Monday, May 23, 2011

May 16, 2011

Ello, 


How grateful I am for such a wonderful family. You give me much needed support and love, thank you for that. Right now I am sitting underneath the South Kensington Tube Station emailing :) We can hear the tube rolling on by every two minuets. For P-day today we had a great Zone Meeting where we really felt the spirit. I absolutely love feeling the spirit. I can tell quite clearly now when the spirit is there and when it is missing. When it is gone... nothing we say is heard or meaningful. It will change peoples hearts. When people tell me they will never be baptized... I just laugh and say "well just wait till you come to church and feel the spirit". It is the best drug in the world, because it doesn't have any negative side effects. Just pure joy and happiness. I am hoping and praying that President will keep me in Hyde Park for another three months so I can continue to learn Portuguese. I am not speaking it all the time, but I ask my companion questions all the time. We are working in Hyde Park Ward half the time and the South Kensington Branch half the time. 

On Sunday I was able to bear my testimony in Portuguese. I wrote it down and felt really good about it. I just hope people felt the Spirit. I think the ward liked it. Afterwards, most of them thought I understood Portuguese, but then I looked at them with a big smile and said "no falo portuguese, esto aprendendo portuguese". Being able to learn another language on my mission would be a wonderful blessing. I want to learn very very much and now I will have the opportunity. I need to take it by the horns. This past week was an exciting but sad one at the same time. Hoshar made some great improvements, and is really excited about being baptized. Now he has moved into the ward to the East :( but he will really enjoy it there and be a great plus to the White Chapel Ward. The way that the Holy Ghost has impacted him is brilliant. He told us he would do anything to have the Holy Ghost with him always. We said... just be baptized :) Have your sins washed away and we will give it to you for free :) He says he has never tasted something this good. It is like a sweet nectar that he's been searching for. We have him hooked. And we are not going to let go. 

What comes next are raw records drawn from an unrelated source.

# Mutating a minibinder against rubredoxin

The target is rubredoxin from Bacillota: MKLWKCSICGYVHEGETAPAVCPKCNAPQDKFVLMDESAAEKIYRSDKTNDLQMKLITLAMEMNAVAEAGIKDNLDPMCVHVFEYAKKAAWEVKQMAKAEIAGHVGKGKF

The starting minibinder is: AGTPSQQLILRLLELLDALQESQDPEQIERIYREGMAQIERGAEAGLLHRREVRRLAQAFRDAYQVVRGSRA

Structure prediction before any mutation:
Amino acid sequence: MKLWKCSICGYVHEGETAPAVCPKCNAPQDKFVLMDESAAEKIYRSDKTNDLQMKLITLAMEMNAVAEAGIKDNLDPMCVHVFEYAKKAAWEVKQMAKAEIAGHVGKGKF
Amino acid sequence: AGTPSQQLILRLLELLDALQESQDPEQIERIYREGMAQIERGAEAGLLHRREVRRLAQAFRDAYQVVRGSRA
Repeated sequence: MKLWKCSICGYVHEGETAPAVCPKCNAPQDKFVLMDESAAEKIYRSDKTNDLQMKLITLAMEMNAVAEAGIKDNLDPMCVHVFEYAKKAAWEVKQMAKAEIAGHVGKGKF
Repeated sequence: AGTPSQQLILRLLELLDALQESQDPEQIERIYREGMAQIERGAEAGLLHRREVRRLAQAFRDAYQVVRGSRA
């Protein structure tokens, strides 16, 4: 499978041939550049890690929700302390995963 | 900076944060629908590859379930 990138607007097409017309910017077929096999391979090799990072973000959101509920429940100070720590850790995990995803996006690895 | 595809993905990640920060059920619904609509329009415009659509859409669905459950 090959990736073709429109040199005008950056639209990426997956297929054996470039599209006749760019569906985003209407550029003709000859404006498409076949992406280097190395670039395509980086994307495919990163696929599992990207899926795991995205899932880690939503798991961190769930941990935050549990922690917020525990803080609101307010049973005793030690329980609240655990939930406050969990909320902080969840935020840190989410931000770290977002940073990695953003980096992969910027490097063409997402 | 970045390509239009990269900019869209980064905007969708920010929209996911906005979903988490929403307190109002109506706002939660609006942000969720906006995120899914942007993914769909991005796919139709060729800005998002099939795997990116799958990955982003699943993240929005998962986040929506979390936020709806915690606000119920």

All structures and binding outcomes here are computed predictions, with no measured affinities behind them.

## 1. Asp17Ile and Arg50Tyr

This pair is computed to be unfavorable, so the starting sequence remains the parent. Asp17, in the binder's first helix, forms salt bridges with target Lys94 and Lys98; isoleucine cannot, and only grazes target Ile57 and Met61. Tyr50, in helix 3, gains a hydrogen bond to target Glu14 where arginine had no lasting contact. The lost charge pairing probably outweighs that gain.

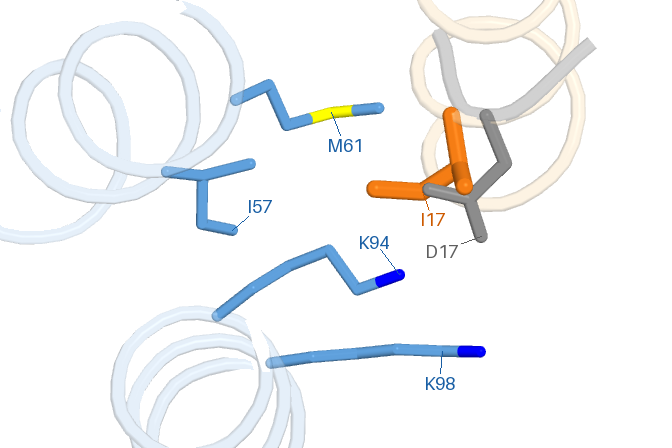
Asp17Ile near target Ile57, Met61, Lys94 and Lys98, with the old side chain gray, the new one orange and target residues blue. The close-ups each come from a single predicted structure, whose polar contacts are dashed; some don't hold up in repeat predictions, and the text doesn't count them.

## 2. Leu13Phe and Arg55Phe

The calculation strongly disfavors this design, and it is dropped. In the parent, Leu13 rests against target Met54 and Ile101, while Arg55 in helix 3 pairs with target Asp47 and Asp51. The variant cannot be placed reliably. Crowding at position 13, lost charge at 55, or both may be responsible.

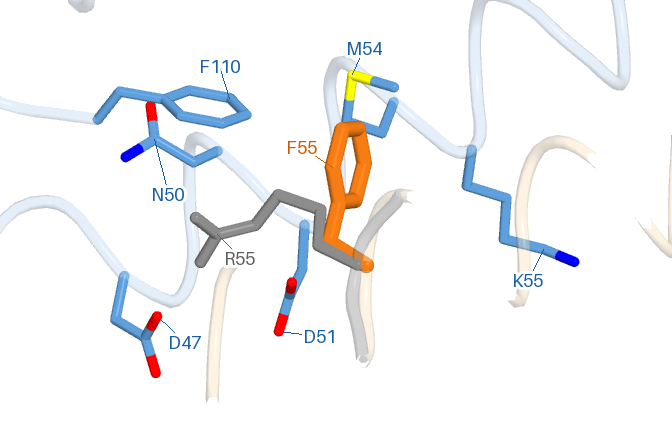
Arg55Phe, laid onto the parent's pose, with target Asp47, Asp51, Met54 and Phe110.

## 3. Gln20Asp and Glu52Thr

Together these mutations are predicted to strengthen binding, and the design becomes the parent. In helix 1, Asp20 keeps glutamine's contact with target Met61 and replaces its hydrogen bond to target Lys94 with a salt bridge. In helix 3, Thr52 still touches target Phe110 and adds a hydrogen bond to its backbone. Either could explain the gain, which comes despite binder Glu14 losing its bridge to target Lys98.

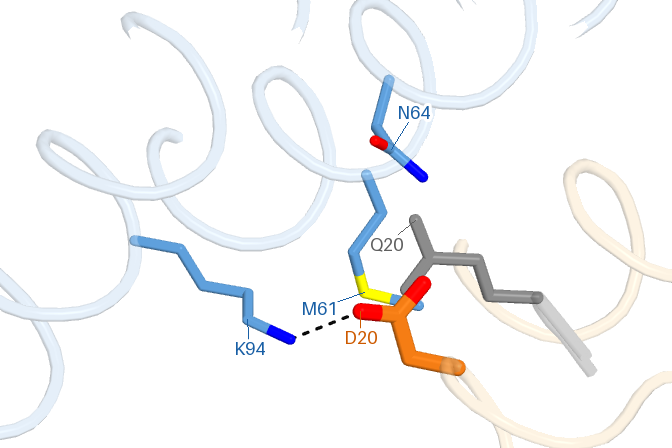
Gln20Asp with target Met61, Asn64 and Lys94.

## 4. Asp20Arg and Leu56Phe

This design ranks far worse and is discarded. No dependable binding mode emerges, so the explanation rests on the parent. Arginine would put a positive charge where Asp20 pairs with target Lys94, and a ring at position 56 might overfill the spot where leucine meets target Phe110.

I keep thinking of things to say and the only thing that enters my mind is the power of the Spirit. I can feel it now as I just think about it. It comes so strongly now, and it enters every part of my body. It makes me want to do only good and help other continually. Sou grato pelo es spirito santo. I was striving so hard to have it for myself and now it switched to doing everything and anything to help my investigators feel it. I love having a lesson where it is undeniable that a member of the Godhead is present. Nothing brings a joy greater than knowing your investigator has felt a peace that is everlasting. I feel as though I am now beating a dead horse... but I really want you to understand how this is changing my life. My attitude, actions and desires are being directed and altered. I am letting the Holy Ghost take over and telling the natural man to take a hike. How grateful for being a missionary and having struggles and tribulations that force me to turn to the Lord in continual communication. I ain't a humble man, but the Lord is finding ways to humble me. When I think I gots it right, he shows me I ain't know where close. 

I am just going to work hard and let the Holy Ghost do the finding and the teaching. Feeding it all the time with scriptures and prayers of gratitude. I know that God gives us the things that we ask for, we miss so many blessing because we don't ask. Fall on your knees and tell your Pai Celestial the things you most need, and the deepest desires of your heart. He is listening. And He WILL answer. I know it. I love this church and the Gospel. I am glad you got to see a picture of me at the Simmons house, they are a great family. We love the American families here, they know how to do things right. God be thanked for Jesus Christ and His blessings. I love and miss you all very much. Ta ta till next week. 

Love, 
Elder Krebs

P.s. Baruch, my Jerusalem friend went to the father and son camp out. It was his first time camping and he was awestruck when he realized they were sleeping outside and not in a building :) We love Baruch and the continualhumour he brings us. Plus his testimony is one of pure power and heart.